O câncer de mama é uma doença heterogênea que é caracterizada por células epiteliais de mama malignas. As células-tronco cancerígenas (CST) no câncer de mama podem aumentar o potencial de agressividade através do tumor. O objetivo deste estudo é avaliar a expansão clonal do microambiente tumoral e a diferenciação celular após o estímulo com células estaminais mesenquimais. As células MSC derivadas da geléia de Wharton foram co-cultivadas com MCF- 7 em proporções de 1%, 10%, 30%. A co-cultura de MCF-7 com MSC mostrou alteração na localização da e-caderina para o citoplasma e, de preferência, o núcleo. Para a n-caderina, a co-localização foi predominantemente na membrana após a exposição do MSC. As células MCF-7 apresentaram colocalização do citoplasma e do núcleo no biomarcador de ?-catenina.
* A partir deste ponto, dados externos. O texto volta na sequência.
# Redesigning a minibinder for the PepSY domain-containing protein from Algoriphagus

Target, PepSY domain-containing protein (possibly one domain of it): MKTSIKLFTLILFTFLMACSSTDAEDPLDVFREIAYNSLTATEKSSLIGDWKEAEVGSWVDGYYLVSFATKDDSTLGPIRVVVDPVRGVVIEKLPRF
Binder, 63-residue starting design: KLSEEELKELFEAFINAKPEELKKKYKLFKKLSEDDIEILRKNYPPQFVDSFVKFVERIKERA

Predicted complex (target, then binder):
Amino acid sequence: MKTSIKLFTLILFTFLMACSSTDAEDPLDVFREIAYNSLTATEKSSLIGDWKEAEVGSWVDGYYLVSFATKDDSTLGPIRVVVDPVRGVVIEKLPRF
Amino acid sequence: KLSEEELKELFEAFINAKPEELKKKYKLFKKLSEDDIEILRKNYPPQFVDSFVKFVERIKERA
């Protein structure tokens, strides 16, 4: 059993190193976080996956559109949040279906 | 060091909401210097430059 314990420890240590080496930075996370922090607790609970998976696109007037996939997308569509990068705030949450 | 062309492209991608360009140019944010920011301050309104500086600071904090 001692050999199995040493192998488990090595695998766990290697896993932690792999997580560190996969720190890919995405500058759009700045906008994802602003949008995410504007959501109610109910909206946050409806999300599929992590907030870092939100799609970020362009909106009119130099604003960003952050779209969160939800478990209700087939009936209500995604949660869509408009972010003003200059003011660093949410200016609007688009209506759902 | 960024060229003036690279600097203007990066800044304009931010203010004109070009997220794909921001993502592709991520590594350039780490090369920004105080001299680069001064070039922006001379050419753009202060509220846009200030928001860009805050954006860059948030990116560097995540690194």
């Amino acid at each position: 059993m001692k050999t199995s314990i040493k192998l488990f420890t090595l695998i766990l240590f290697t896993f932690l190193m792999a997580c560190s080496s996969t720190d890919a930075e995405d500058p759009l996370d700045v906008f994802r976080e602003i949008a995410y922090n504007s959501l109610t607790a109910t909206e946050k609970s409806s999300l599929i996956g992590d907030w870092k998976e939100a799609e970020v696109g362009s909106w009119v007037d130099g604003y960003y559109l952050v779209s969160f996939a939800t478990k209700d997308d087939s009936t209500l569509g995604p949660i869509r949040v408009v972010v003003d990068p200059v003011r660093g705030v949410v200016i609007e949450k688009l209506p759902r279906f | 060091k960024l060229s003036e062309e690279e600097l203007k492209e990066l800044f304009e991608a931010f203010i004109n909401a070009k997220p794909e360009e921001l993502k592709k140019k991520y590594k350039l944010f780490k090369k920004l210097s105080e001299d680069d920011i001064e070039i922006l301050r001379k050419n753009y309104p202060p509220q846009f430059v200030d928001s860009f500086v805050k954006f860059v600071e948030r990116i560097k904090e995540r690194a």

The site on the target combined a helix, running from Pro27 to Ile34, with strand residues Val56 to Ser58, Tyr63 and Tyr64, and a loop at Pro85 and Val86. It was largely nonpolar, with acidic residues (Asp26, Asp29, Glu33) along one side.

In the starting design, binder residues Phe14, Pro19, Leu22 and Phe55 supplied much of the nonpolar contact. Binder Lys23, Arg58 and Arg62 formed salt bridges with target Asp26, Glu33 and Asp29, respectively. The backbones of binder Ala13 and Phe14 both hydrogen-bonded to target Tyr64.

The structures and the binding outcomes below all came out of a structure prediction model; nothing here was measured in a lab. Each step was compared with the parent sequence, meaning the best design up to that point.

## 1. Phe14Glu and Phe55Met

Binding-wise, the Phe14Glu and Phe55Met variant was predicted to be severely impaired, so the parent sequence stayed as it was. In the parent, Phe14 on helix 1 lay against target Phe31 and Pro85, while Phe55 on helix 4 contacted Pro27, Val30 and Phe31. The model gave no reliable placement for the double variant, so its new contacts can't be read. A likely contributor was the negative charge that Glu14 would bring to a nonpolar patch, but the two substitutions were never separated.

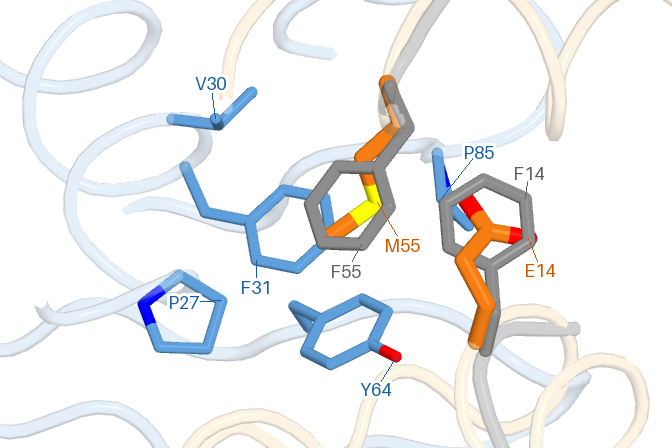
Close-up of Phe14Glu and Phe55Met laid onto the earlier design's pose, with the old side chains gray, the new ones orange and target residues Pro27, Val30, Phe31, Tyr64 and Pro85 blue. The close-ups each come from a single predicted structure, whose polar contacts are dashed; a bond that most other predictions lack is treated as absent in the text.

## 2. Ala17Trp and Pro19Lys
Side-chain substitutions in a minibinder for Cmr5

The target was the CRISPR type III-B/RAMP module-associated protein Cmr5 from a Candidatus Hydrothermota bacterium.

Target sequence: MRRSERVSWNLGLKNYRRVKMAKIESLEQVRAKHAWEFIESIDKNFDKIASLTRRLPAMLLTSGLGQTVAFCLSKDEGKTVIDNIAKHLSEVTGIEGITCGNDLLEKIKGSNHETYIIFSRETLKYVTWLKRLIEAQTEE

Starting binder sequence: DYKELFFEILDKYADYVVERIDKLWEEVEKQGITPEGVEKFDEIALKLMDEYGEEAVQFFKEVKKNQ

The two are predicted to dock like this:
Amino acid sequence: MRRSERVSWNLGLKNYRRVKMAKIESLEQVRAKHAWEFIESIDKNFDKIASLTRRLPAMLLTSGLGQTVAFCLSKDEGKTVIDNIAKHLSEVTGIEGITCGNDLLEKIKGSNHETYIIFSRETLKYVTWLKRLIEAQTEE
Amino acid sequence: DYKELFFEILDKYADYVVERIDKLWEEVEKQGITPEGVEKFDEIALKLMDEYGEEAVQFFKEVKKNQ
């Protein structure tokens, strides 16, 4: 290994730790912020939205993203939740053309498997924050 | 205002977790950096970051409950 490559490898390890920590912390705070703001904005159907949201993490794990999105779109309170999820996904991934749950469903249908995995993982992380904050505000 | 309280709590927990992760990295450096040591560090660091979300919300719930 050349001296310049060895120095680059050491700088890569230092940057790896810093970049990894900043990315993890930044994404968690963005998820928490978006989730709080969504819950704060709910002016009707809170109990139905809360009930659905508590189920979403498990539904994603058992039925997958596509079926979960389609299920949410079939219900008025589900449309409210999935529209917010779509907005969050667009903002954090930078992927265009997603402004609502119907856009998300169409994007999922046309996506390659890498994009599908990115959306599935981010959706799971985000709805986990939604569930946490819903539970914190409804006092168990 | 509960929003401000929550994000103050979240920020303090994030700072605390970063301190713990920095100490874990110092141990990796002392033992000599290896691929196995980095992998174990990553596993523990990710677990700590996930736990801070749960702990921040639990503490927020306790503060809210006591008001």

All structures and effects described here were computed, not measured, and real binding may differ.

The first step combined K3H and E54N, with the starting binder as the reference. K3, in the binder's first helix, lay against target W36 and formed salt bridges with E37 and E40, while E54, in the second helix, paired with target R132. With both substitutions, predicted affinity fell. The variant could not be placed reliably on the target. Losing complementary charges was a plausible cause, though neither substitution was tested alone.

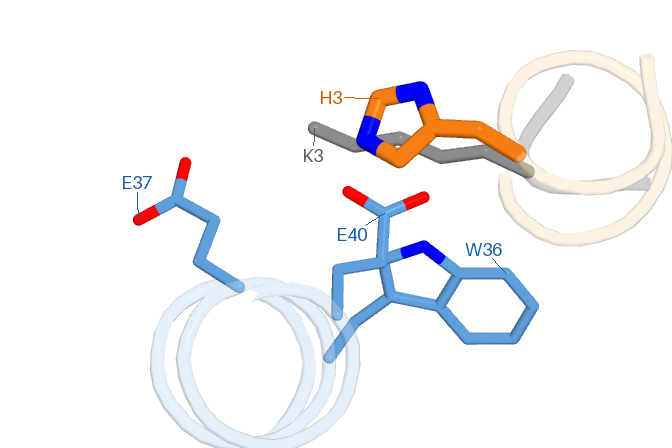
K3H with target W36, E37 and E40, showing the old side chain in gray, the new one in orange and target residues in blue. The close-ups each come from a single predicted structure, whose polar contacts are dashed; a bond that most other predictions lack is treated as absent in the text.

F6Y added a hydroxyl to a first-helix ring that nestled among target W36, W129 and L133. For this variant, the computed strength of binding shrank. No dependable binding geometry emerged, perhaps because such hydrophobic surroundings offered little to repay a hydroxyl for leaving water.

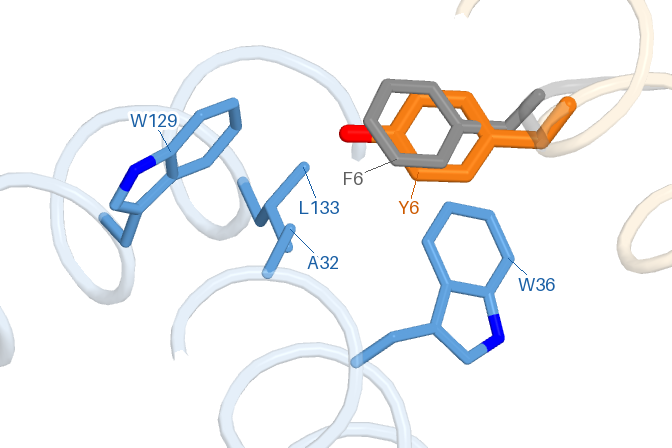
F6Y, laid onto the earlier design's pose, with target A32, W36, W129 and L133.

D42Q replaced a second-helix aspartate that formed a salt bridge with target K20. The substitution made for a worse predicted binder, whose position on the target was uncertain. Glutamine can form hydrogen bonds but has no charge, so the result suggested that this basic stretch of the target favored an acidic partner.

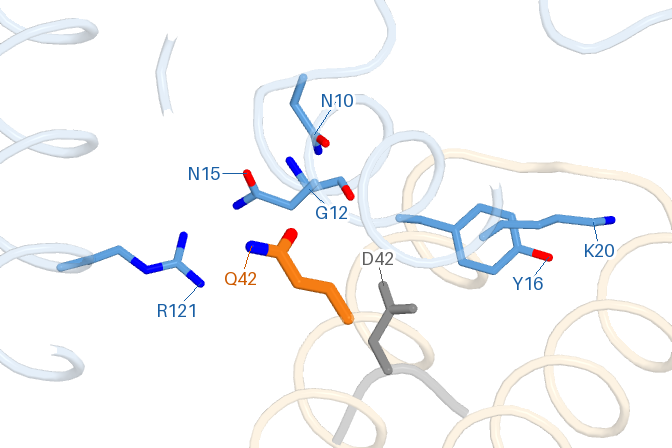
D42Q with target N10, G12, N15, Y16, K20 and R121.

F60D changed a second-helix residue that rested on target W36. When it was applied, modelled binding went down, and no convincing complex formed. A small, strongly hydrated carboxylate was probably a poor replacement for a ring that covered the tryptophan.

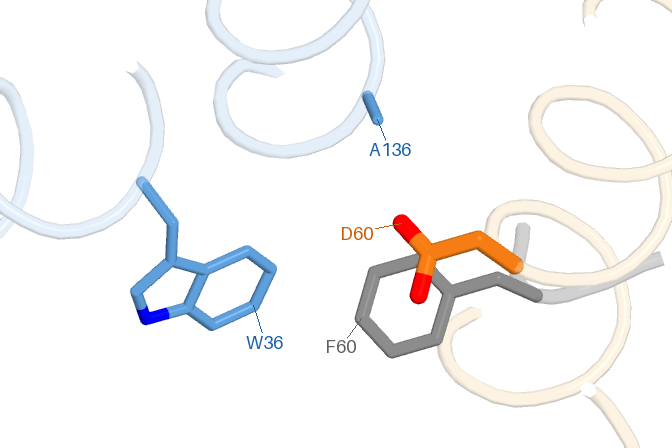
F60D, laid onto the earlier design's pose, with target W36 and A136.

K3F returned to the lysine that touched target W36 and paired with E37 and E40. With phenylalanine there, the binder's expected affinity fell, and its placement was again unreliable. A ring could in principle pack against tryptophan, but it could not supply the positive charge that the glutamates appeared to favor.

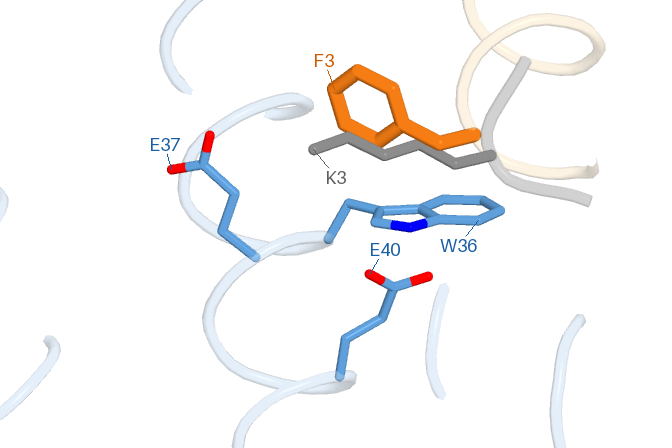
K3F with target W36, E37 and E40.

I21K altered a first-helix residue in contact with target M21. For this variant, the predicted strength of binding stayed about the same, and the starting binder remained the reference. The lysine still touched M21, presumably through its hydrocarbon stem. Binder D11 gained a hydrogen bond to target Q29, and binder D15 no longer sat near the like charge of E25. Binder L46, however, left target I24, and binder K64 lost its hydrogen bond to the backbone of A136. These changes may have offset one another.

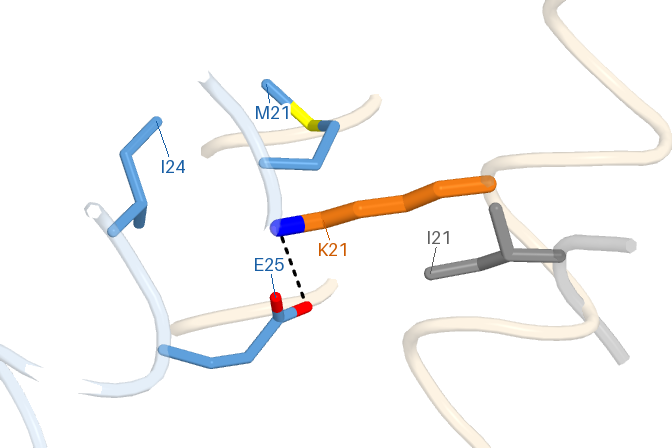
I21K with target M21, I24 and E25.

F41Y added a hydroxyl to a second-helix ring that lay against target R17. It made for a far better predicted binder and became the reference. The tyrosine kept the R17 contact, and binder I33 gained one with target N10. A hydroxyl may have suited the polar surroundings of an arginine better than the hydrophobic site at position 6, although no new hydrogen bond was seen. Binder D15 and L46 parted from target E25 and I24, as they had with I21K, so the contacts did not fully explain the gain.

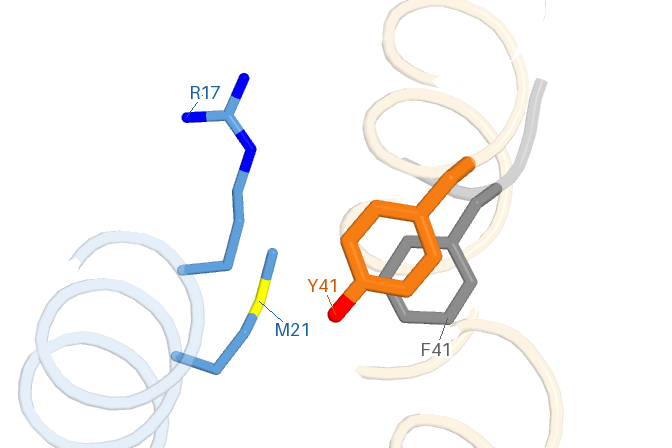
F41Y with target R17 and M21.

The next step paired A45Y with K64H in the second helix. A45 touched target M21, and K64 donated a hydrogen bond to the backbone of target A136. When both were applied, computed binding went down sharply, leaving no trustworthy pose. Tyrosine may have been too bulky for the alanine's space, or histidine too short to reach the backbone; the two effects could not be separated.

Este fenômeno é confirmado à WB com o aumento dos níveis de proteínas de ecaderina no citoplasma no MCF-7 após o estímulo do MSC. A morfologia das transições amênico-mesenquimatosas foi mostrada no ensaio 3D em algumas colônias, no entanto esta morfologia não é predominante. A co-cultura de MCF- 7 com MSCs aumenta o número de mammosferes e influencia o aumento de CD44 + / CD24-, esse fenômeno foi possível sob estimulação de 30% das células MSC. A linhagem celular de câncer de mama MCF-7 em associação com MSC pode aumentar o potencial de agressividade através do tumor. Essa interação no microambiente do tumor é determinante para a expansão clonal e diferenciação celular, que são mecanismos relevantes no processo de disseminação metastática.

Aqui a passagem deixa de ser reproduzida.